Stovall highlights the historical pattern of bear markets since World War II. He categorizes them into two types: “garden variety bears” and “megameltdowns.” The former refers to bear markets with declines ranging from 20% to 39.9%, while the latter represents declines of 40% or more. Out of the 14 bear markets that occurred, 11 were garden variety bears, whereas only three were megameltdowns. The most recent bear market falls into the garden variety category, lasting approximately 15 months from its October 2022 low and wiping off 25.4% of the S & P 500 value from peak to trough.

Irrespective of the type of bear market, once a bull run is confirmed, a post-high five move tends to take place. On average, the S & P 500 experienced a gain of 5% over the following two to two-and-a-half months. However, after this initial surge, the index has historically encountered a decline ranging from 6.8% to 8.7%, depending on the severity of the preceding bear market. Stovall emphasizes that although these subsequent declines varied in depth, none of them evolved into a new bear market.

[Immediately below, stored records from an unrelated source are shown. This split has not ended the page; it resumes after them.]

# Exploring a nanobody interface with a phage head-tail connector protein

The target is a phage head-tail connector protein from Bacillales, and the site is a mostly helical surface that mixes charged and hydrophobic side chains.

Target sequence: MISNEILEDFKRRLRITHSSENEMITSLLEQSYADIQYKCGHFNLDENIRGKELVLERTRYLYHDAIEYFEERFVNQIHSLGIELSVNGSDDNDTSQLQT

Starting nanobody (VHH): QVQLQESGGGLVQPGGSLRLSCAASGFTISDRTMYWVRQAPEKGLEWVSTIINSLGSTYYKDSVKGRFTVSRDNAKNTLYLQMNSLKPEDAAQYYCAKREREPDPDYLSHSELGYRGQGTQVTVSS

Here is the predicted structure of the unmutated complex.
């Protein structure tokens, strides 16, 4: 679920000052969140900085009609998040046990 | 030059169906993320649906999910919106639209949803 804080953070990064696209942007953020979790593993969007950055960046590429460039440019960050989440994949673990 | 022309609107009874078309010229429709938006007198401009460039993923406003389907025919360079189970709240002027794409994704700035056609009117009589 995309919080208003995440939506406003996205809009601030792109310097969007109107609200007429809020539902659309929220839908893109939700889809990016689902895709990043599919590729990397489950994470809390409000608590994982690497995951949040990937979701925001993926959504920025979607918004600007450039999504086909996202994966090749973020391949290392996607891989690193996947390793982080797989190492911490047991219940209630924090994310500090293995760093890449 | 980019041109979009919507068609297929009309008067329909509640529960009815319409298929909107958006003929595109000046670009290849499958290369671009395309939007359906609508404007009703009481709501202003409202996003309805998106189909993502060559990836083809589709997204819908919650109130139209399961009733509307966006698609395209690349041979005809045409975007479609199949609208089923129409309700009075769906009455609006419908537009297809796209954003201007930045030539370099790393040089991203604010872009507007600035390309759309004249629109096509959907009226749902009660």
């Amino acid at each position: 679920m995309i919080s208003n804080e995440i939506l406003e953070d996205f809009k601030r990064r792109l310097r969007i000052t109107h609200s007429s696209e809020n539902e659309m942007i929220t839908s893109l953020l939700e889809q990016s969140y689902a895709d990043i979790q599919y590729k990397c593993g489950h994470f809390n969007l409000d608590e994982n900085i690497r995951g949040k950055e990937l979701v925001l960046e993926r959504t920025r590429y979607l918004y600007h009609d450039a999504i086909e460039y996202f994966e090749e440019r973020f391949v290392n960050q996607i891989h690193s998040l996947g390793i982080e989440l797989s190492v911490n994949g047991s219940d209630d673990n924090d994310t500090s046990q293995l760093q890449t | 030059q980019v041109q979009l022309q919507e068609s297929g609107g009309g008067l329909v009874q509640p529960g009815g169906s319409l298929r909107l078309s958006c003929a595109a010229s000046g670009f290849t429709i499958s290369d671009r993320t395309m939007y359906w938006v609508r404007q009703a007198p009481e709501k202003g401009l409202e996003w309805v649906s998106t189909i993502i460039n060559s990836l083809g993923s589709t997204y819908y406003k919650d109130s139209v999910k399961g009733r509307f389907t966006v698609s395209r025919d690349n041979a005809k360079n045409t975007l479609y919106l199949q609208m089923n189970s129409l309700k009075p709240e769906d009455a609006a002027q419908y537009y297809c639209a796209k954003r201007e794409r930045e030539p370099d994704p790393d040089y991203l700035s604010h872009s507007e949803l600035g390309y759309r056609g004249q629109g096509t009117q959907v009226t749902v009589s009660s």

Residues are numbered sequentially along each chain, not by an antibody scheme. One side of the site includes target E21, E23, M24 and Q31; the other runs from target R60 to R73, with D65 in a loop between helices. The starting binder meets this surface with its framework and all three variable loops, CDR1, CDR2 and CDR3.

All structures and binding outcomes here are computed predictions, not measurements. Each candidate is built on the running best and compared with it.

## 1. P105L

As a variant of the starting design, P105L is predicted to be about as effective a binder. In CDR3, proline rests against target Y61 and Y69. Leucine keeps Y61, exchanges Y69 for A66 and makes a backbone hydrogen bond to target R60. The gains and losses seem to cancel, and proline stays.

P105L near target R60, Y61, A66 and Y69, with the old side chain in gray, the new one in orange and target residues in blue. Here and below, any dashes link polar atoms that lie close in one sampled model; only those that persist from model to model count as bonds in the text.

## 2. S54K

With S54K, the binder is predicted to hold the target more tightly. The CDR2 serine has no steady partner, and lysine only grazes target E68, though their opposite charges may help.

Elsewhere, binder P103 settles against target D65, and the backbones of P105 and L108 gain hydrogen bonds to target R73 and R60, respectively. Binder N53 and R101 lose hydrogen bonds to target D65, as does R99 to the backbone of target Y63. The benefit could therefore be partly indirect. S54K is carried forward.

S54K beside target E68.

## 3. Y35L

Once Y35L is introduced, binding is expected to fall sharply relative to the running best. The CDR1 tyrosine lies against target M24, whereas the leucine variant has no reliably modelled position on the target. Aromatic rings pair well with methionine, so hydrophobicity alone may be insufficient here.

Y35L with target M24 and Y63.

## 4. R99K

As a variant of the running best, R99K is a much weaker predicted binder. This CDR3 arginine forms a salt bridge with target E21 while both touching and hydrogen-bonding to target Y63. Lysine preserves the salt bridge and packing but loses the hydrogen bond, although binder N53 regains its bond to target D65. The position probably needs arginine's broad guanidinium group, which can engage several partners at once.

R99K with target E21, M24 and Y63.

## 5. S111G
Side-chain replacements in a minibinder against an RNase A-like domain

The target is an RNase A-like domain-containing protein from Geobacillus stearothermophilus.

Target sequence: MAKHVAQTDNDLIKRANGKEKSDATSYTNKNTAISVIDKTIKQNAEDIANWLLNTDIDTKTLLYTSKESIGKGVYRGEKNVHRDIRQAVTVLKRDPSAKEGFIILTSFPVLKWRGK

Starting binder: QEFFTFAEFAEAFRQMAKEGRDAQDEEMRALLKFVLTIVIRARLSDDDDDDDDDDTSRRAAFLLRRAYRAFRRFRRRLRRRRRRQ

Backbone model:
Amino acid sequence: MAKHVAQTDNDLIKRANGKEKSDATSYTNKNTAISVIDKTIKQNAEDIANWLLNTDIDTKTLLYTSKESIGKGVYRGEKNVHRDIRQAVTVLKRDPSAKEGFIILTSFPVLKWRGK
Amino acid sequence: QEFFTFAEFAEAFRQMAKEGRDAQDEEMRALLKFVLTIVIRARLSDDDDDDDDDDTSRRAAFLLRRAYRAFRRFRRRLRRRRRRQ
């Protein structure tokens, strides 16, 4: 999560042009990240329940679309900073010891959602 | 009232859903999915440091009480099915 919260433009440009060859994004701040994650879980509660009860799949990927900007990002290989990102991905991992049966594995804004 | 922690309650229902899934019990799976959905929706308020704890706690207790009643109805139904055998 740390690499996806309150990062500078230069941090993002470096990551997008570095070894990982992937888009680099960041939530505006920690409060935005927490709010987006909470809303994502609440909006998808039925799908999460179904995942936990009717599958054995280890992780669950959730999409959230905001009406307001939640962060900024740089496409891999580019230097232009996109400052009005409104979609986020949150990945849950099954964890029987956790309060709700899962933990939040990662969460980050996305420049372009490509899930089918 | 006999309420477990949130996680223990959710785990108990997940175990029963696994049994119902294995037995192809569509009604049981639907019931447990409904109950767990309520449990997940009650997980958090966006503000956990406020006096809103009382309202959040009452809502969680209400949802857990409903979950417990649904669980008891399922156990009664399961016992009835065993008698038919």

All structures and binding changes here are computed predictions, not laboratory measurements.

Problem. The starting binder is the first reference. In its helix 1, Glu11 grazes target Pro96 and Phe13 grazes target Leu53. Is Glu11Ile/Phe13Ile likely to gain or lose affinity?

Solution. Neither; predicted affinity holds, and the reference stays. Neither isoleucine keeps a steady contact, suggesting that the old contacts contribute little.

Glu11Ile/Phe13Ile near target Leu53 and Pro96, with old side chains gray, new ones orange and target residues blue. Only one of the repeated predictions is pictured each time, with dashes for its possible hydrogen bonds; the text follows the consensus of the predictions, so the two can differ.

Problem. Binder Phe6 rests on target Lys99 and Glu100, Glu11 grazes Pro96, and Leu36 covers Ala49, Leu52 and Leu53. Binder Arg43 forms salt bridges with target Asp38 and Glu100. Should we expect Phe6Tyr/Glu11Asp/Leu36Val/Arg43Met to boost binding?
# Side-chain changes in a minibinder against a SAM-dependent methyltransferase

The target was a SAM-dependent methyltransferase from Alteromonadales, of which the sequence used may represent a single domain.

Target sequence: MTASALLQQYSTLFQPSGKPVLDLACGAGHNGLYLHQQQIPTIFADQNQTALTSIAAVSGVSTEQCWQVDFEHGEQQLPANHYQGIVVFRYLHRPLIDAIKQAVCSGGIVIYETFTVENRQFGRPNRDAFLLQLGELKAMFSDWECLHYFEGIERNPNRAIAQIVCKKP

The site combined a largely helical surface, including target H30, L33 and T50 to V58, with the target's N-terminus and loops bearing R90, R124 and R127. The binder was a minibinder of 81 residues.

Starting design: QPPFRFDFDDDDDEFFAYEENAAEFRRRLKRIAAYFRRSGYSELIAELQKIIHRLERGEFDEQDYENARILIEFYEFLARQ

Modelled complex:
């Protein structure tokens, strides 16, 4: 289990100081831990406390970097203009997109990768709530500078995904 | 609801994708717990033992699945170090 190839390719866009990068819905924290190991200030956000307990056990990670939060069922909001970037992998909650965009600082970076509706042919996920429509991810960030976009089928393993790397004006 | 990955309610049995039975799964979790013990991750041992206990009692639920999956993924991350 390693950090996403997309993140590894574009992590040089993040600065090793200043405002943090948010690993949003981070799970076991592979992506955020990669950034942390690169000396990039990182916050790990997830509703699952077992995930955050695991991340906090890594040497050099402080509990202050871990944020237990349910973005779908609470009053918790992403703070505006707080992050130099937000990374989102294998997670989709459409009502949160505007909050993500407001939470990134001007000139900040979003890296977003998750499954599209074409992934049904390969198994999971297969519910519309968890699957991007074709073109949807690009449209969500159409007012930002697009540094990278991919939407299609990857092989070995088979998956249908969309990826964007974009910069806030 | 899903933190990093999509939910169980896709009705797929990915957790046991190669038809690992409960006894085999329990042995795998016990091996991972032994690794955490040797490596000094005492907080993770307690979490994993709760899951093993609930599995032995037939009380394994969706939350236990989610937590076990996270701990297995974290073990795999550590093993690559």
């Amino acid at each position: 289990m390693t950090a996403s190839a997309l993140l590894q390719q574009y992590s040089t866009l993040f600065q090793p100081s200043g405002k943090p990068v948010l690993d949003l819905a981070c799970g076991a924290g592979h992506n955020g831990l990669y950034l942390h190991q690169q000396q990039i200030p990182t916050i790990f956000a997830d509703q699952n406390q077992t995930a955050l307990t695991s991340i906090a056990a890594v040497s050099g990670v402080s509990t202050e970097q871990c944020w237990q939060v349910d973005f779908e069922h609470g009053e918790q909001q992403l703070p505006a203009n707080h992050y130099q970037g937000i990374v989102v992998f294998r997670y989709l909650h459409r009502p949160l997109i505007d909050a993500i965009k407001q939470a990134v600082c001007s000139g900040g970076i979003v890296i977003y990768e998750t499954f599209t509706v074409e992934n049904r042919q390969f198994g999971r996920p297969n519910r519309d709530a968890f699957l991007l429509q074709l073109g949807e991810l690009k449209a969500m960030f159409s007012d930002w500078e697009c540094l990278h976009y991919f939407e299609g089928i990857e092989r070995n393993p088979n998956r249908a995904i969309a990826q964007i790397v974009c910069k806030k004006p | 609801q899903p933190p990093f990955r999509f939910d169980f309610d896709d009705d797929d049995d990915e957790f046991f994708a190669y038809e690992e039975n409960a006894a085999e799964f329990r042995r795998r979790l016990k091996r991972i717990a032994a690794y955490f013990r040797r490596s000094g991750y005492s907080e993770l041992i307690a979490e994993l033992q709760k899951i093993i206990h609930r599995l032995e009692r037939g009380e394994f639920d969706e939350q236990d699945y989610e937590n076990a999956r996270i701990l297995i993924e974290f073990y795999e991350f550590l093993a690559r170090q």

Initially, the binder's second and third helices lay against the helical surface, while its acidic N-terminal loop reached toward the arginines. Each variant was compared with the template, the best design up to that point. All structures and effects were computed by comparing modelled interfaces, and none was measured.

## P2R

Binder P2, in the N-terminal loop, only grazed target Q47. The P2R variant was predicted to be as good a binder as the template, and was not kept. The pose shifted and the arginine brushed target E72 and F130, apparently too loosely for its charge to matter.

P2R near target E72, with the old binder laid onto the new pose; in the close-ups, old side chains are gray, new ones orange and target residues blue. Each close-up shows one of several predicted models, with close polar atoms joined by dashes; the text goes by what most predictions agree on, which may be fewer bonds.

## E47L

While the S & P 500’s record high is a significant achievement, Stovall acknowledges the possibility of market consolidation shortly after reaching this milestone. He points out four instances in market history when equities pulled back within two weeks of a record. Moreover, for investors to have sustained confidence, the market’s gains must extend to other sectors. Stovall notes that the S & P MidCap 400, S & P SmallCap 600, and Russell 2000 are all more than 10% below their previous record highs. Therefore, a continued climb through January for these sectors would trigger a positive full-year expectation, thereby putting investors’ minds at ease.

As the S & P 500 remains in the bull market territory, investors eagerly await further gains. The recent achievement of surpassing the previous record high is a positive indicator, which has historically been associated with subsequent advances. While some market consolidation and sector extension could be anticipated, the overall trajectory appears optimistic. As investors navigate the ever-changing market landscape, keeping a close eye on the performance of various sectors will be crucial in determining the sustainability of this bull market.